Творчеством своим Никитин участвовал во всех значительных событиях нашей жизни, много работал в общественности, писал не только книги, но и статьи и очерки в газетах.
В 1957 году Никитин, садясь в самолет, чтобы лететь с делегацией Комитета защиты мира в Чехословакию, потерял сознание. В Ленинграде успешная операция спасла его. Но из года в год он слабел — сердце, легкие... Он, преодолевая болезнь, читал рукописи, выполнял общественные обязанности, продолжал писать, работать. Но все чаще приходилось бросать перо, ложиться, пересиливать боль. «Мне грустно и нехорошо»,— это единственная жалоба, которую я нахожу в его последних письмах и записочках. В его приглашениях зайти нет-нет да зазвучит молодая безудержность — «я буду нечеловечески рад и счастлив...». И, оживляясь, он вставал с дивана, начинал шумно разговаривать, спорить, горячиться, совсем как когда-то давно, в Доме искусств...
Но это были уже последние ноты в песне его жизни. Песнь судьбы Николая Никитина — в написанных им книгах.
МИХАИЛ ЗОЩЕНКО
1
В 1919 году в литературной студии, которой руководил К. И. Чуковский, появился молодой человек небольшого роста с красивым, темным, как на матовой фотографии, лицом, по фамилии Зощенко. Он обратил на себя внимание своим болезненным видом, молчаливостью, некоторой упрямой обособленностью. Ходил он, опираясь на палочку. При этом в походке его замечалось иногда нечто чуть ли не фатоватое, а при случае и настороженно-гордое, готовое к отпору. Темный полувоенный костюм свой, он носил с известным щегольством. Девушки немедленно нашли в нем сходство с князем Андреем из «Войны и мира» и очень быстро разузнали кой-какие подробности его биографии. В рассказе «Рука ближнего» Зощенко писал: «Дозвольте изложить эту правдивую историю старому рубаке, участнику гражданской войны, бывшему полковому адъютанту восьмого образцового полка Деревенской бедноты». В этих словах не выдумка, а истинная правда. Был Зощенко и рубакой и адъютантом.
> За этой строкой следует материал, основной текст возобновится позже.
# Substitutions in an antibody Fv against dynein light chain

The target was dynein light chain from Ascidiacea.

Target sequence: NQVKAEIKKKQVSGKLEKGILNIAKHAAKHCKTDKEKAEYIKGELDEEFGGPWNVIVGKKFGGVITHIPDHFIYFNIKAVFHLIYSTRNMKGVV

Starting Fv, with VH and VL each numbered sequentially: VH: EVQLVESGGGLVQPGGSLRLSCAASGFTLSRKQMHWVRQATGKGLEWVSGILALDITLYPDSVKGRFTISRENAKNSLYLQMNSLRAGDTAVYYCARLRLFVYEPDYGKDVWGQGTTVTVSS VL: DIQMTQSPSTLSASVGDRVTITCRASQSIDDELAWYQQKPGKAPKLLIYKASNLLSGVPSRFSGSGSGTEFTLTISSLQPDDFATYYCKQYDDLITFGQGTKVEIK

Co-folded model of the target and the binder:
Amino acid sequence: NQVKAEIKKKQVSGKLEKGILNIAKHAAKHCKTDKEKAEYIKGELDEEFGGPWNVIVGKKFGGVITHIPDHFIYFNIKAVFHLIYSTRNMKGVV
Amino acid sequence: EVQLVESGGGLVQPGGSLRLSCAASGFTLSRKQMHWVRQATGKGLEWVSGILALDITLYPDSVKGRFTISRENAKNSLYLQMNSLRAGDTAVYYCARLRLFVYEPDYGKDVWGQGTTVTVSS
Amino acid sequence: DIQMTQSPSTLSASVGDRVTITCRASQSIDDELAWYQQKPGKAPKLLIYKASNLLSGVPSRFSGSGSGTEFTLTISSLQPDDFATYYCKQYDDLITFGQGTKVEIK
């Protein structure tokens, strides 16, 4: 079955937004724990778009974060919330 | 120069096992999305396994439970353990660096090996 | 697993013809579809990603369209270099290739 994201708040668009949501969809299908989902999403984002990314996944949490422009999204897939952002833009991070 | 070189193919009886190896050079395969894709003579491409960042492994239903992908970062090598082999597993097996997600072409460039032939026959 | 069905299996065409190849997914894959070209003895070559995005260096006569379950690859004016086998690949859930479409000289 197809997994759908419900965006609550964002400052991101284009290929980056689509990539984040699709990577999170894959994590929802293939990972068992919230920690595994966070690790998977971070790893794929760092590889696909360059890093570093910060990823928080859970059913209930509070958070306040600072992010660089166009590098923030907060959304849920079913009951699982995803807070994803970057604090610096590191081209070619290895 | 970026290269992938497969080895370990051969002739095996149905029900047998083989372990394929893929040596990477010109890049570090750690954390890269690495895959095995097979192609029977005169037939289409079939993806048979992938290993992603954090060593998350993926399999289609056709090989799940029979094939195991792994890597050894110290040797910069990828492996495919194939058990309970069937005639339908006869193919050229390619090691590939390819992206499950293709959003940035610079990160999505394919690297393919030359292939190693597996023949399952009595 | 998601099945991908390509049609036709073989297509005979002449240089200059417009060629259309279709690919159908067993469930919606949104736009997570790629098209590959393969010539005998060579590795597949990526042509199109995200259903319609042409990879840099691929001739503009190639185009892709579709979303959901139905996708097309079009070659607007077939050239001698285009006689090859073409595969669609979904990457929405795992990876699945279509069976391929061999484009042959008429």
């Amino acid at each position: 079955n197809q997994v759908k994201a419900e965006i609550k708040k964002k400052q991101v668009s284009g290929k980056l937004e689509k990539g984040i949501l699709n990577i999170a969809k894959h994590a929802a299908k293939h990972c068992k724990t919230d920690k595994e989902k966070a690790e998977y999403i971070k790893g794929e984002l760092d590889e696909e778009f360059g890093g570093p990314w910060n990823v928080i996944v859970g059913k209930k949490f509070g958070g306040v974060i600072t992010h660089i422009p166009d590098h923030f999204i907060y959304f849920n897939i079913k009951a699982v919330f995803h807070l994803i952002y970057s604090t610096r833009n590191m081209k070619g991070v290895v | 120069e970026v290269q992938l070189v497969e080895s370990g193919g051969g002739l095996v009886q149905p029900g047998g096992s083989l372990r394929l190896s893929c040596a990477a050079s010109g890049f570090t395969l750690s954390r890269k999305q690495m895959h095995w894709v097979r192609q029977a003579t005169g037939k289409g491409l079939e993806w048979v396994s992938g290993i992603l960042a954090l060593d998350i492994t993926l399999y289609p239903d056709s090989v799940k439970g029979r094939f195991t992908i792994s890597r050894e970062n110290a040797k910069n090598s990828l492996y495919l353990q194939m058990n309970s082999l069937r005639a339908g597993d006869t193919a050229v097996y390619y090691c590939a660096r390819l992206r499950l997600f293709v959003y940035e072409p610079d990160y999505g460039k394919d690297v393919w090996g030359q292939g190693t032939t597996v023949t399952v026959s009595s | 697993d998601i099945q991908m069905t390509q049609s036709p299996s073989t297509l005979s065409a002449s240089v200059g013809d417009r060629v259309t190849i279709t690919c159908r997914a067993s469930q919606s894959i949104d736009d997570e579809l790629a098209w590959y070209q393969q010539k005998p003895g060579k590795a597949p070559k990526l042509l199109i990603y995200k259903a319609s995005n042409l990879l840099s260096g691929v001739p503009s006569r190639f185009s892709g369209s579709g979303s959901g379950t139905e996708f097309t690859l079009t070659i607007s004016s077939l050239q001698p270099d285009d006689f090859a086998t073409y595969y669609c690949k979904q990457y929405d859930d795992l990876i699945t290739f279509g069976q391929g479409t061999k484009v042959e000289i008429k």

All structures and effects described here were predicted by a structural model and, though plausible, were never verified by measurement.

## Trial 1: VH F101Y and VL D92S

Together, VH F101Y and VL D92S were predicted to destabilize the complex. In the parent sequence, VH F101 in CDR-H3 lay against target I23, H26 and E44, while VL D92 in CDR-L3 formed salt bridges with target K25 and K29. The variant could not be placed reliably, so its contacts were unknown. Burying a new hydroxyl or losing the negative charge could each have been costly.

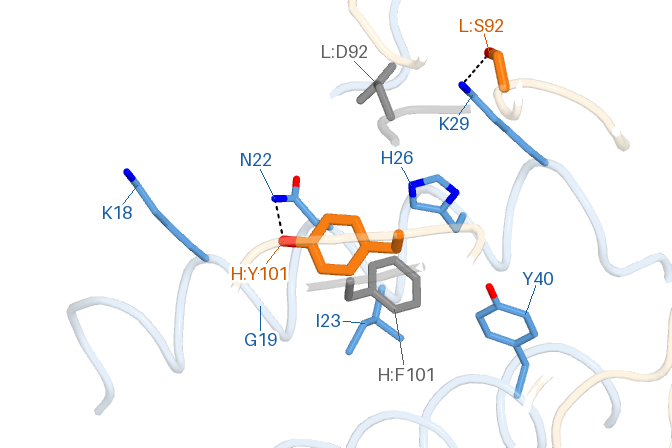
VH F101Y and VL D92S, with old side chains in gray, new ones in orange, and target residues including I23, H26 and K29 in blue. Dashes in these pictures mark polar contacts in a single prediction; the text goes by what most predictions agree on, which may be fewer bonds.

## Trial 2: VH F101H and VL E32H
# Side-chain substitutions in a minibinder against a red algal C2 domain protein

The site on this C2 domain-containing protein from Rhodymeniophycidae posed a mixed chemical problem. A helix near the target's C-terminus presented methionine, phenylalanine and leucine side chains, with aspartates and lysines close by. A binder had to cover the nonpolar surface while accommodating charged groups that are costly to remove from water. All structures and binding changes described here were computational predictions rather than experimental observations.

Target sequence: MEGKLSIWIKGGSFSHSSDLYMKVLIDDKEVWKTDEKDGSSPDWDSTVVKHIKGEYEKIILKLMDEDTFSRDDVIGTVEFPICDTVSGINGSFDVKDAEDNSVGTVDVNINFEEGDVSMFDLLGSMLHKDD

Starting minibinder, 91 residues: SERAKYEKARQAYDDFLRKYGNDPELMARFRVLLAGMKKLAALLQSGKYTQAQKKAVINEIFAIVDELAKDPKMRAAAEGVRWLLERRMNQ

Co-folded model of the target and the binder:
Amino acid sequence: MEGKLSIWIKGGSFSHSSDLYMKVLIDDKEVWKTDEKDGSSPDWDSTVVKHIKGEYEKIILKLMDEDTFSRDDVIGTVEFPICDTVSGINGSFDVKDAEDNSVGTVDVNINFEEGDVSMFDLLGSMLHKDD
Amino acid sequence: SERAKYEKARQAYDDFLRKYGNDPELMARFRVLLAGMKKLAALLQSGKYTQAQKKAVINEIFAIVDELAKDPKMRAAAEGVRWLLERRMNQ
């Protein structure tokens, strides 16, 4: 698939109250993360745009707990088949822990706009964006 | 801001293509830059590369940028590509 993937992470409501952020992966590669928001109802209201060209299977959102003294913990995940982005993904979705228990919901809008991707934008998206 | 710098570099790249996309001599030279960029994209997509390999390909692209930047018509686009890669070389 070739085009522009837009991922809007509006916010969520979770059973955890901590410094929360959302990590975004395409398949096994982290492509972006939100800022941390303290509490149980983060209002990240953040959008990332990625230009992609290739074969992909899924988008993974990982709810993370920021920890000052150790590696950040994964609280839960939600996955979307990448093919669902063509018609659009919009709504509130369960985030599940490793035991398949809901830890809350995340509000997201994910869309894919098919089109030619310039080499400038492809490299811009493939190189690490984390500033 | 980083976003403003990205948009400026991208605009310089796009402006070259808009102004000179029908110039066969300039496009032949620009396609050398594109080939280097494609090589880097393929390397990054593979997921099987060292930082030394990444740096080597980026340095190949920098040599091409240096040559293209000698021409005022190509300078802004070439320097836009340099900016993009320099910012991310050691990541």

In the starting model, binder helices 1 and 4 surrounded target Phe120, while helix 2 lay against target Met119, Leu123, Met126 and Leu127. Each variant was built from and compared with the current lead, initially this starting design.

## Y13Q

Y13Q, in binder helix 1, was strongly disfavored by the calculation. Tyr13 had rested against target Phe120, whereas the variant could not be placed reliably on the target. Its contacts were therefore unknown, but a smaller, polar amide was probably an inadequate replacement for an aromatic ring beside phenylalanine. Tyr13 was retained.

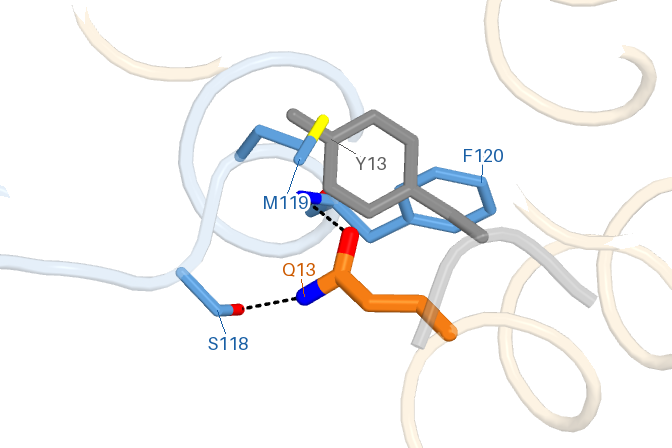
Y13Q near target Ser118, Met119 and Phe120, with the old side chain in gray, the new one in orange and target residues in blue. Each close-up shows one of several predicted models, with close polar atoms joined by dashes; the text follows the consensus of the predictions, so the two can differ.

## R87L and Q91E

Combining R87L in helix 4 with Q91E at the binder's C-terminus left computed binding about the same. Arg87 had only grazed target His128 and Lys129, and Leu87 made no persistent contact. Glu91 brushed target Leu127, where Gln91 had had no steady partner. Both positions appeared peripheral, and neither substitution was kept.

Сын известного художника-передвижника, он в 1915 году стал «офицером военного времени», как тогда называли некадровиков, был на фронте начальником пулеметной команды, командовал батальоном. Доброволец Красной Армии, он действительно был адъютантом полка Деревенской бедноты. Контуженный, отравленный газами, больной пороком сердца, он после военной службы работал кролиководом и куроводом, милиционером, сапожником, агентом уголовного розыска, а в то время, когда студия с Литейного, где помещалась вначале, переехала во вновь организованный Дом искусств на углу Невского и набережной Мойки, он служил в петроградском военном порту. У него была самая богатая биография из всех студистов. Во всяком случае, профессий он перепробовал больше всех. И вот двадцати пяти лет от роду он стал писателем. В самом начале 1921 года он прочел нам, «Серапионовым братьям», один из первых своих рассказов. Рассказ назывался странно — «Рыбья самка», и были в нем такие слова: «Великая есть грусть на земле. Осела, накопилась в разных местах, и не увидишь ее сразу...». Печальный облик автора, его тихий, меланхолический голос как бы подчеркивали эту великую грусть, но в интонациях, в отдельных словечках звучала такая насмешка автора над своими героями, что мы невольно смеялись.